Emergent Capabilities as Universal Latent Modes
Abstract
Emergent capabilities in large language models — abilities that appear suddenly as model scale increases — remain poorly understood. We propose that emergence corresponds to the activation of new universal Latent modes: directions in the model's representation space that are shared across all domains. Using the Latent of Latents framework (Nagy 2026h), we decompose a model's knowledge into domain-specific variation (captured by centered meta-axes) and universal variation (captured by the non-centered mean component). Each new universal mode represents a cross-domain capability — summarization, reasoning, analogy — that the model has learned to apply uniformly.

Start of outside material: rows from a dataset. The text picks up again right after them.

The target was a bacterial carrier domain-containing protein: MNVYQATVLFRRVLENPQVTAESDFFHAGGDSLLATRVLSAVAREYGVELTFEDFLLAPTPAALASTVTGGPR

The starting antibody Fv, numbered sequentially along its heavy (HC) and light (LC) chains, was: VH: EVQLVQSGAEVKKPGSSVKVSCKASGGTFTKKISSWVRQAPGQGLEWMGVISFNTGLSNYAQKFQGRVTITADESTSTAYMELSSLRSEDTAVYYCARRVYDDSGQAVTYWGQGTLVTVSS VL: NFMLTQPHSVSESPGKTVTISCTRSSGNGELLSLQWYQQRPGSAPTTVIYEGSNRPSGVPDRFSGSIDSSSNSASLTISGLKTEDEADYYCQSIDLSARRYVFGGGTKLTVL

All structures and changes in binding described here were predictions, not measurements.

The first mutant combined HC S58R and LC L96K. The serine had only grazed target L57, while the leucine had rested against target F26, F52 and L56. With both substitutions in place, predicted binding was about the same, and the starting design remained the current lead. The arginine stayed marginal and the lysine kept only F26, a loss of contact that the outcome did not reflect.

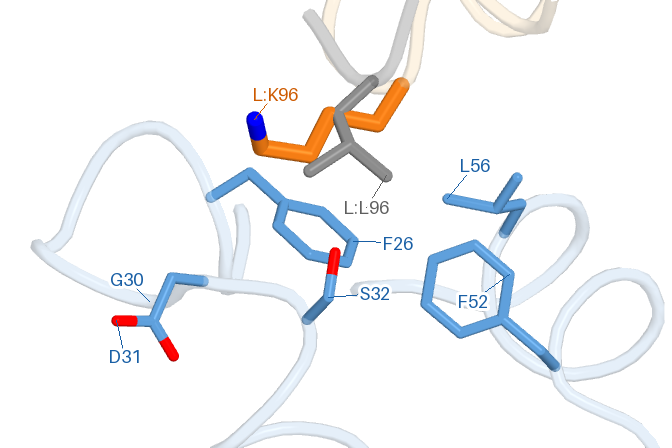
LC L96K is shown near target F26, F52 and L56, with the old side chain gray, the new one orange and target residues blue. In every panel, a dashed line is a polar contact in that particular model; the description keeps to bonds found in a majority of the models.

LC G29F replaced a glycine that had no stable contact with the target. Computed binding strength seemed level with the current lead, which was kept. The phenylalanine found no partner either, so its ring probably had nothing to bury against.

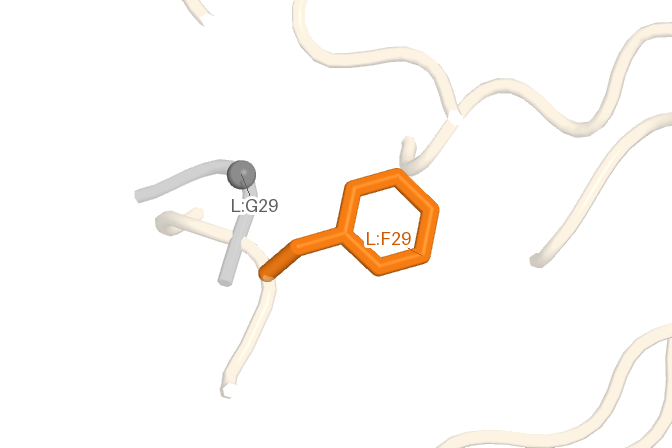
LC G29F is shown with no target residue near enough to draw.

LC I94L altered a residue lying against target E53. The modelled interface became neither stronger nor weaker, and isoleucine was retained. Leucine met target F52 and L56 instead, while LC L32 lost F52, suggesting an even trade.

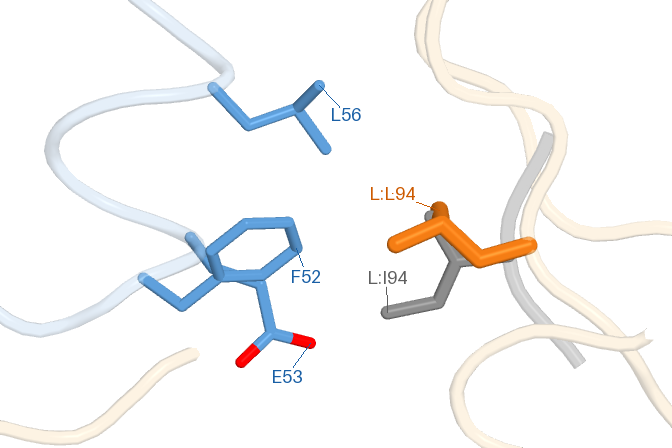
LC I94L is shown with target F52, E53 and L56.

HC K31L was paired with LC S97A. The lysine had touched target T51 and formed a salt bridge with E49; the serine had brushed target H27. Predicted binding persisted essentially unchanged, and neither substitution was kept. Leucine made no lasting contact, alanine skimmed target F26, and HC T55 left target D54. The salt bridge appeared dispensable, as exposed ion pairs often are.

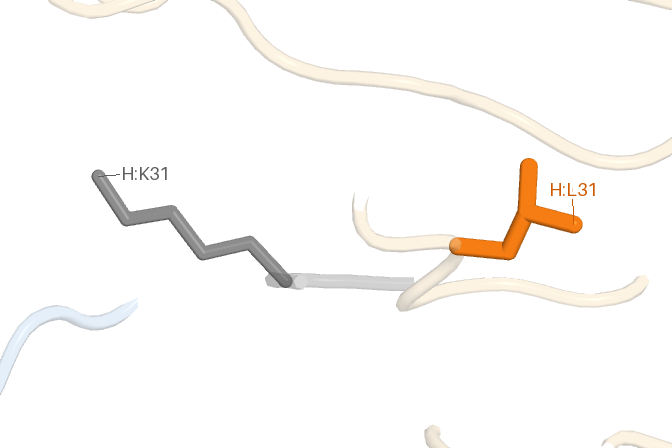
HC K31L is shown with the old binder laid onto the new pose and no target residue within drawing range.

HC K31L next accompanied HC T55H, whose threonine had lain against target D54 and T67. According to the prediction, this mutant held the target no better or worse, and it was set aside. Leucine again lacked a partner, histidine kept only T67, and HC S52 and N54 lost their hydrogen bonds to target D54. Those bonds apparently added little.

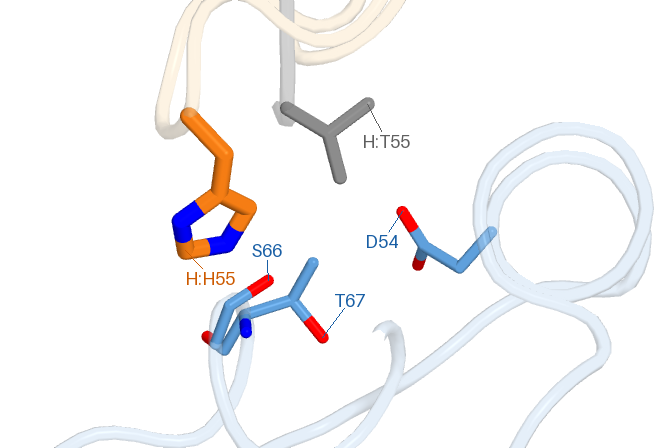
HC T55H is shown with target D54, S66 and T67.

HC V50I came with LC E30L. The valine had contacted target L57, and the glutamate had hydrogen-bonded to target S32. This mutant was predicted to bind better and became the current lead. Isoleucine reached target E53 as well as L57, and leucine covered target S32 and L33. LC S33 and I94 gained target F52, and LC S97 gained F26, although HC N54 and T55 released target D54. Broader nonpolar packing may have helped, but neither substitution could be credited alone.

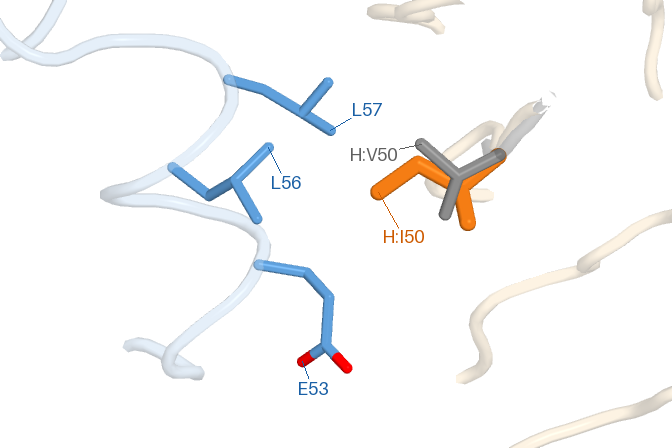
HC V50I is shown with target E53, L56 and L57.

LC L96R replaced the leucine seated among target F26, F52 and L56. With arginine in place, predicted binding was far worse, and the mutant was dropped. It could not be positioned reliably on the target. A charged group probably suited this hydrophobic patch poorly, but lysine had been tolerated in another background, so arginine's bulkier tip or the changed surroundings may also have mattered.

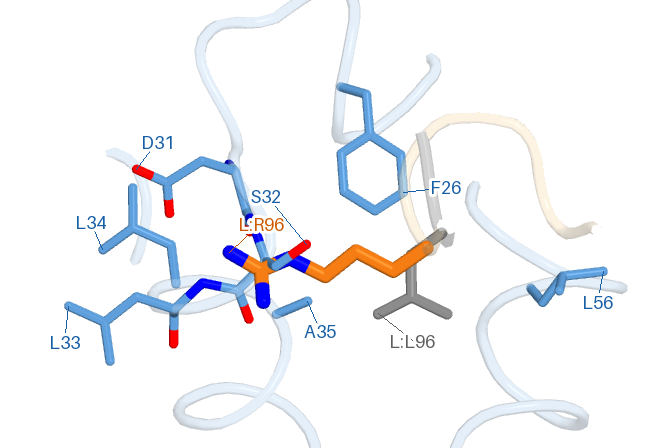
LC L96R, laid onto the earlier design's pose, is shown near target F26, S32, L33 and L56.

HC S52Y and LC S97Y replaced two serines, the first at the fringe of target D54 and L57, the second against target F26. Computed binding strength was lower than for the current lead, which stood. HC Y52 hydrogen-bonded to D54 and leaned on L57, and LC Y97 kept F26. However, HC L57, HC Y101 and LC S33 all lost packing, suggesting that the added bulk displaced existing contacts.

Preliminary evidence from GPT-2 Small (1 universal mode, 99.6% of universal variance) and TinyLlama 1.1B (2–3 universal modes, 67% + 3.5% + 0.8%) shows that larger models develop more universal modes, consistent with the emergence of new cross-domain capabilities at scale. We propose a tri-graded Latent algebra \(\Lambda^{(i,j,k)}\) where \(i\) = within-domain, \(j\) = across-domain, \(k\) = universal depth, and predict that the number of universal modes at threshold \(\varepsilon\) scales as \(K_\varepsilon \sim \log \log P\) where \(P\) is parameter count.